The majority of Mombasa’s population is Muslim. This large population has recently adapted Arab immigrant practices into Swahili New Year. The celebrations of maulidi, a celebration of the Prophet Muhammad’s birth, the Mombasa adopted name for the Swahili New Year, have witnessed an increasing overlap of cultures within the city. This parallels increased migration of Muslim Arab immigrants in the region.
The Catholics are pastorally served by the Metropolitan Roman Catholic Archdiocese of Mombasa.
Mombasa has a branch of the International Society for Krishna Consciousness (Hare Krishna Movement) on Beach Road.
Music and nightlife
Taarab music, which originates from Zanzibar, has a prominent local presence. Styles of music native to Mombasa include the smooth and mellow Bango, fast-paced Chakacha and traditional Mwanzele.

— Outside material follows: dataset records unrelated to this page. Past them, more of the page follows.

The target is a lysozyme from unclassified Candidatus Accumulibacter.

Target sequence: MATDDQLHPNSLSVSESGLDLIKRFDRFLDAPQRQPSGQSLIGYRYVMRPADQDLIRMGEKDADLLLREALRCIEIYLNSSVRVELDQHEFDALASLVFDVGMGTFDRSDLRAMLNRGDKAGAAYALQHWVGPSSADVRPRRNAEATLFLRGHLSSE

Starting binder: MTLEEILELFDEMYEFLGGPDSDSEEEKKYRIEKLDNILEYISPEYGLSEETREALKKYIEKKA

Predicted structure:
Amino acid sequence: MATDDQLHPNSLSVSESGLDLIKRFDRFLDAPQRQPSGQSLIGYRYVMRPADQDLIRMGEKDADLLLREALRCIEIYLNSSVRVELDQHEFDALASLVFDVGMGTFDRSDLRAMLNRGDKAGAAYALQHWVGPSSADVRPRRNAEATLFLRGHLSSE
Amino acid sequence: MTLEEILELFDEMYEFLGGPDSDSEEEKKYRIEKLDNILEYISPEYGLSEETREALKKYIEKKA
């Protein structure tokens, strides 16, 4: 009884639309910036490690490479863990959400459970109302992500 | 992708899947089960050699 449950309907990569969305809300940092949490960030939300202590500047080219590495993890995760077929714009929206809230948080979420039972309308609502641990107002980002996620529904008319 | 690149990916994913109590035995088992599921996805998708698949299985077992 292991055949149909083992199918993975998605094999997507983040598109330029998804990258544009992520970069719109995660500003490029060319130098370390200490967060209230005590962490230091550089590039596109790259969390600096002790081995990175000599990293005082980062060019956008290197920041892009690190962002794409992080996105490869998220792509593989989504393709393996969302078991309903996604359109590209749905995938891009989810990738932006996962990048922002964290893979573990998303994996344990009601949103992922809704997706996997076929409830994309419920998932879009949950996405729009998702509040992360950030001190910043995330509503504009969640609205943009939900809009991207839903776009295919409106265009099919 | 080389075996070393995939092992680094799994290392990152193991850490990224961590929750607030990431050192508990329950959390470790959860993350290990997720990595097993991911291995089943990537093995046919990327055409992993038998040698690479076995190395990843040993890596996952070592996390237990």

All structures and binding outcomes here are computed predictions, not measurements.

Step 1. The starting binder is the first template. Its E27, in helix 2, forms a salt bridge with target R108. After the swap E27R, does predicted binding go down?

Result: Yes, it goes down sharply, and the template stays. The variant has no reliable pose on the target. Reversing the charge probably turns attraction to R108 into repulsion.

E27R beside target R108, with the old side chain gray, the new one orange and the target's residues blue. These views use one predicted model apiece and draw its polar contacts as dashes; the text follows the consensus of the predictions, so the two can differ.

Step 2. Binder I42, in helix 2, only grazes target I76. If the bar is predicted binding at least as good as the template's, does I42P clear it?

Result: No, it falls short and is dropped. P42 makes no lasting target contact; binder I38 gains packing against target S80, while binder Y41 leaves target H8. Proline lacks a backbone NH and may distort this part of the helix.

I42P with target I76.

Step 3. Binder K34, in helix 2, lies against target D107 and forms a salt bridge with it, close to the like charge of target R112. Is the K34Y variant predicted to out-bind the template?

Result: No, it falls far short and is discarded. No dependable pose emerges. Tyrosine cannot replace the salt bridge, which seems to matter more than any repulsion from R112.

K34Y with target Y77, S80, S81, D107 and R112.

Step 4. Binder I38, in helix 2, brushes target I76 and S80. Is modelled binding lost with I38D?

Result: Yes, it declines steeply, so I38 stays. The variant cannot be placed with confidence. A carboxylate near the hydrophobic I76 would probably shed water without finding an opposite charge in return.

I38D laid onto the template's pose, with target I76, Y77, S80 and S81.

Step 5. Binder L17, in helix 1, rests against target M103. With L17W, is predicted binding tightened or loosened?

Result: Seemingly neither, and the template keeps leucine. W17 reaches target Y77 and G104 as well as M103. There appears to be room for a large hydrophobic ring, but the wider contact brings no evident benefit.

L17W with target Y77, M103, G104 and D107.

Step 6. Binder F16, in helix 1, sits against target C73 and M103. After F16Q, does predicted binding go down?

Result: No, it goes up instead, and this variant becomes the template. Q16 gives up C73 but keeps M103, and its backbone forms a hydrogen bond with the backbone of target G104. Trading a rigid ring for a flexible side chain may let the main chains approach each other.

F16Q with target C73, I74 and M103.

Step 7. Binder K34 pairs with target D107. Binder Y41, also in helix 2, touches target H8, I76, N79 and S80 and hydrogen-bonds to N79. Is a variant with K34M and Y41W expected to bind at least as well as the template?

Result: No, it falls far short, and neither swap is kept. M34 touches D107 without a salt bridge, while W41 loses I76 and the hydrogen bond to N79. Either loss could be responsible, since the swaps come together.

Musicians of note are Mombasa Roots, Safari Sounds, Them Mushrooms, Anwar Juma Bhalo and Princess Farida. Mombasa has been the home or base for former greats like Fundi Konde, known for his song “Tausi”; Fadhili Williams and Grand Charo, famous for the song “Malaika”; Sal Davies; Malika Mohammed; Stara Butte; Juma Bhalo. Contemporary hip-hop fusion artistes are Susumila, Majizee, Nyota Ndogo, Cannibal (musician), Sharama and Ukoo Flani super group which once could boast up to 40 rappers.
Recently, hip hop, reggae, soul, blues, salsa and (among the Indian community) bhangra have become popular, especially amongst the youth. Mombasa is mainly a tourism centre populated by hundreds of entertainment spots of all categories from night clubs, bars, hotels, fancy restaurants and many more. It has the most vibrant night life in Kenya catering to the mainly tourist population.